You may already be aware that the cell carriers provide pin-point location data to various data brokers and advertisers, as well as law enforcement with a warrant. If you aren’t, you might want to stop and read this blog post and the article I refer to therein. What you might not have suspected was that this very confidential data is available to people who aren’t just interested in selling you stuff, but may be interested in your physical location for more nefarious reasons. Joseph Cox of Motherboard/Vice Magazine gave $300 to a bounty hunter to locate a target phone, which was done in a matter of minutes. Though explicit consent was given by the target for the purposes of this investigation, that permission wasn’t required for the deed to be performed. In other words, if someone wanted to find you (by means of tracking your smartphone), all they need is a few hundred dollars and the right contact.
What this means for you
How does this happen? Basically, the cell phone carriers are selling to companies called “data aggregators”, who then sell to vertical specialists that service specific industries, like bail bondsmen. The cell carrier usually has some form of data privacy and consent policy in place governing its first tier vendor relationship, but obviously have less control the further the data gets away from them. Not that I’m implying the bail industry is more shady than any other, but this was the avenue used by the Motherboard reporter. Unfortunately for us, we live in an country that doesn’t regulate data sales, despite it being one of the most profitable industries in modern history. There are many reasons for this, chief among them the fact that data doesn’t have a tangible form and is trivial to transport thanks to the Internet which also makes it hard to trace, on top of a government that still largely doesn’t understand how technology works, and large corporations who answer to investors and not regulators.

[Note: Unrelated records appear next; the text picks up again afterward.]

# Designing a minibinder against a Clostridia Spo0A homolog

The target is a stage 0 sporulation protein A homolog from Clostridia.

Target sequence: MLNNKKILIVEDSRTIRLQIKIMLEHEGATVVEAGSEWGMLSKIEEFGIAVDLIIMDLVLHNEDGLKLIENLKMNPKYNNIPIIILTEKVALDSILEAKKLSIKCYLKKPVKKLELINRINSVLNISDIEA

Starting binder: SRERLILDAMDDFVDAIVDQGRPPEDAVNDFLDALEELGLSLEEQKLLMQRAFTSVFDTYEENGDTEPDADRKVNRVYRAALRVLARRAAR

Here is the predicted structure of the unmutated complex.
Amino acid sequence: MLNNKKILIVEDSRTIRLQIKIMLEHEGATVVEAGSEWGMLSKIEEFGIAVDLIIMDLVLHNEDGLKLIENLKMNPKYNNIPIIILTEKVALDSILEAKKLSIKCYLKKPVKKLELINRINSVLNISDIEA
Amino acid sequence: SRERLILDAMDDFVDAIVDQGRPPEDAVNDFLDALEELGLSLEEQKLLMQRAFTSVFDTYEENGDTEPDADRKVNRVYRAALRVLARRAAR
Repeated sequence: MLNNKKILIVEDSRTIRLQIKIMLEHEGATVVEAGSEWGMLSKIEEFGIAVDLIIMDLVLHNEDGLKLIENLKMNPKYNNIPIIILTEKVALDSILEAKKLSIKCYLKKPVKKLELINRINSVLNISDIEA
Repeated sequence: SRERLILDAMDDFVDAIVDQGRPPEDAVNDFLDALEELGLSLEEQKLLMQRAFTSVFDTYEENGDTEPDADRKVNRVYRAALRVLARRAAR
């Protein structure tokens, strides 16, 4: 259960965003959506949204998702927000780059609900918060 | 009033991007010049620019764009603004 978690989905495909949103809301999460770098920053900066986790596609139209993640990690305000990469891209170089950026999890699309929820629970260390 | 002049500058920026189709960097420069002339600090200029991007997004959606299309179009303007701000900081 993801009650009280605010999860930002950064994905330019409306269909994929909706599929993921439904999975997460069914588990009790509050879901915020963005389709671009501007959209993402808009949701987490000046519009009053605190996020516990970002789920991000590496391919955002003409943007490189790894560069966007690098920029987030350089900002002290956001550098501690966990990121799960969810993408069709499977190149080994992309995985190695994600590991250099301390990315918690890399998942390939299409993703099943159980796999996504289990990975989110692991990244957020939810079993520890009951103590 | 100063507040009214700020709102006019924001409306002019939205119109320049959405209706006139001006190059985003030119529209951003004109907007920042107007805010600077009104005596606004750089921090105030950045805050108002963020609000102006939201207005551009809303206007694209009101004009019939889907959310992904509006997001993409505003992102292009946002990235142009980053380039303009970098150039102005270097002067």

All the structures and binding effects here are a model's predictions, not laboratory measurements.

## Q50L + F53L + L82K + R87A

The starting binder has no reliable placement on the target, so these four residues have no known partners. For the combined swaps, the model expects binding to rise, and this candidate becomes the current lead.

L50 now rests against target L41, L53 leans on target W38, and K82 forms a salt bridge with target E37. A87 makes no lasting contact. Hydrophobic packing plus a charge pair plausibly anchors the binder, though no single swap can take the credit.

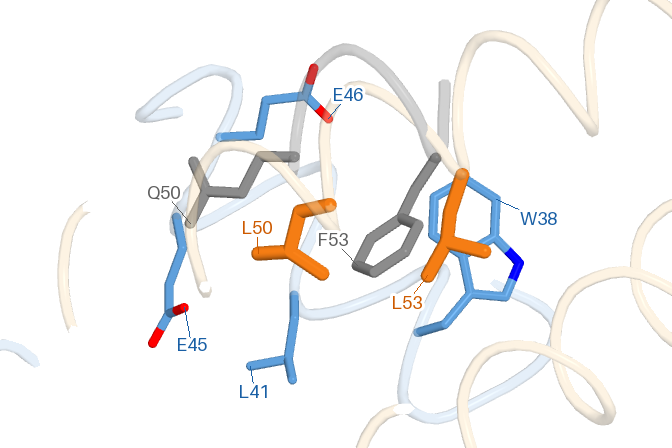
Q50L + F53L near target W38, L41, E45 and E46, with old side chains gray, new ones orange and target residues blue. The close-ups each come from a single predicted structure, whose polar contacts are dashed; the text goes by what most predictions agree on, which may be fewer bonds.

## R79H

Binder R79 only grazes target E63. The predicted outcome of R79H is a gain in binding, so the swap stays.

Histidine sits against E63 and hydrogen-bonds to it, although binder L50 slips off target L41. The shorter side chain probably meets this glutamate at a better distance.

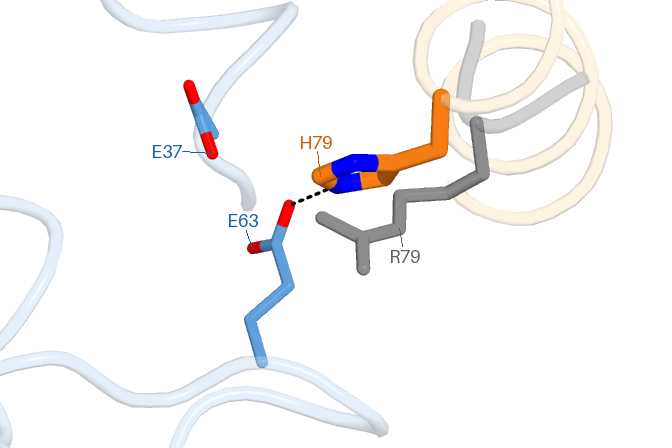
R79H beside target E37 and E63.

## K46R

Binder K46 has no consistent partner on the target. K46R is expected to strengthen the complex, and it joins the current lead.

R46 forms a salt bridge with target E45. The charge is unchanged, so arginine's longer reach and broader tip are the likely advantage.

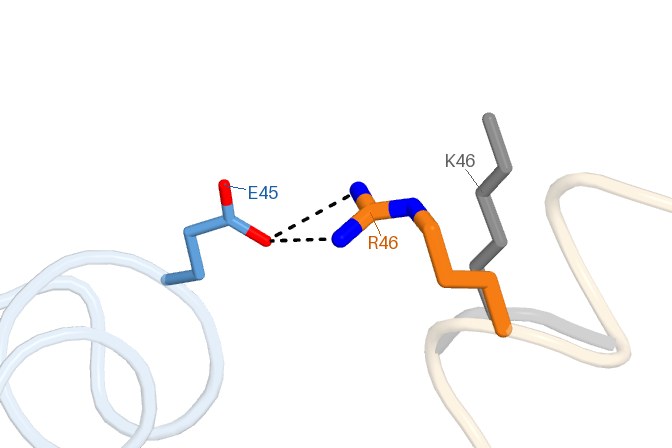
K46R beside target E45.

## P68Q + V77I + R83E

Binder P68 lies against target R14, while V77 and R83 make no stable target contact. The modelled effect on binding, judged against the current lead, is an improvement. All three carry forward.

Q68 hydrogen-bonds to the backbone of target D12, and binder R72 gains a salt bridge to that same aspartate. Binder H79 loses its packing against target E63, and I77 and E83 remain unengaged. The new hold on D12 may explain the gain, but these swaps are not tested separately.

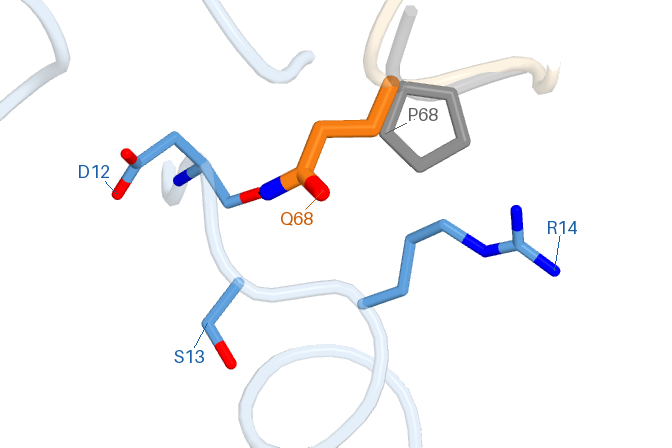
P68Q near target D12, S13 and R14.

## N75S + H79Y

In case it wasn’t already clear, there’s not a lot you can do about your cell carriers data sales policy except to not use their services, which, unless you are a professional Luddite, isn’t very practical in this day and age. Aside from making sure you are voting for congress critters that are technologically savvy and pursuing your privacy interests, knowing that your location isn’t private (and probably won’t be in the foreseeable future) while carrying a smartphone is about as good as it gets. And remember, just because you turn off location tracking does NOT mean that the cell phone carriers don’t know your location. If your phone is on, they know where you are, regardless of your settings, and what they do with that information is, ironically, increasingly hard to track.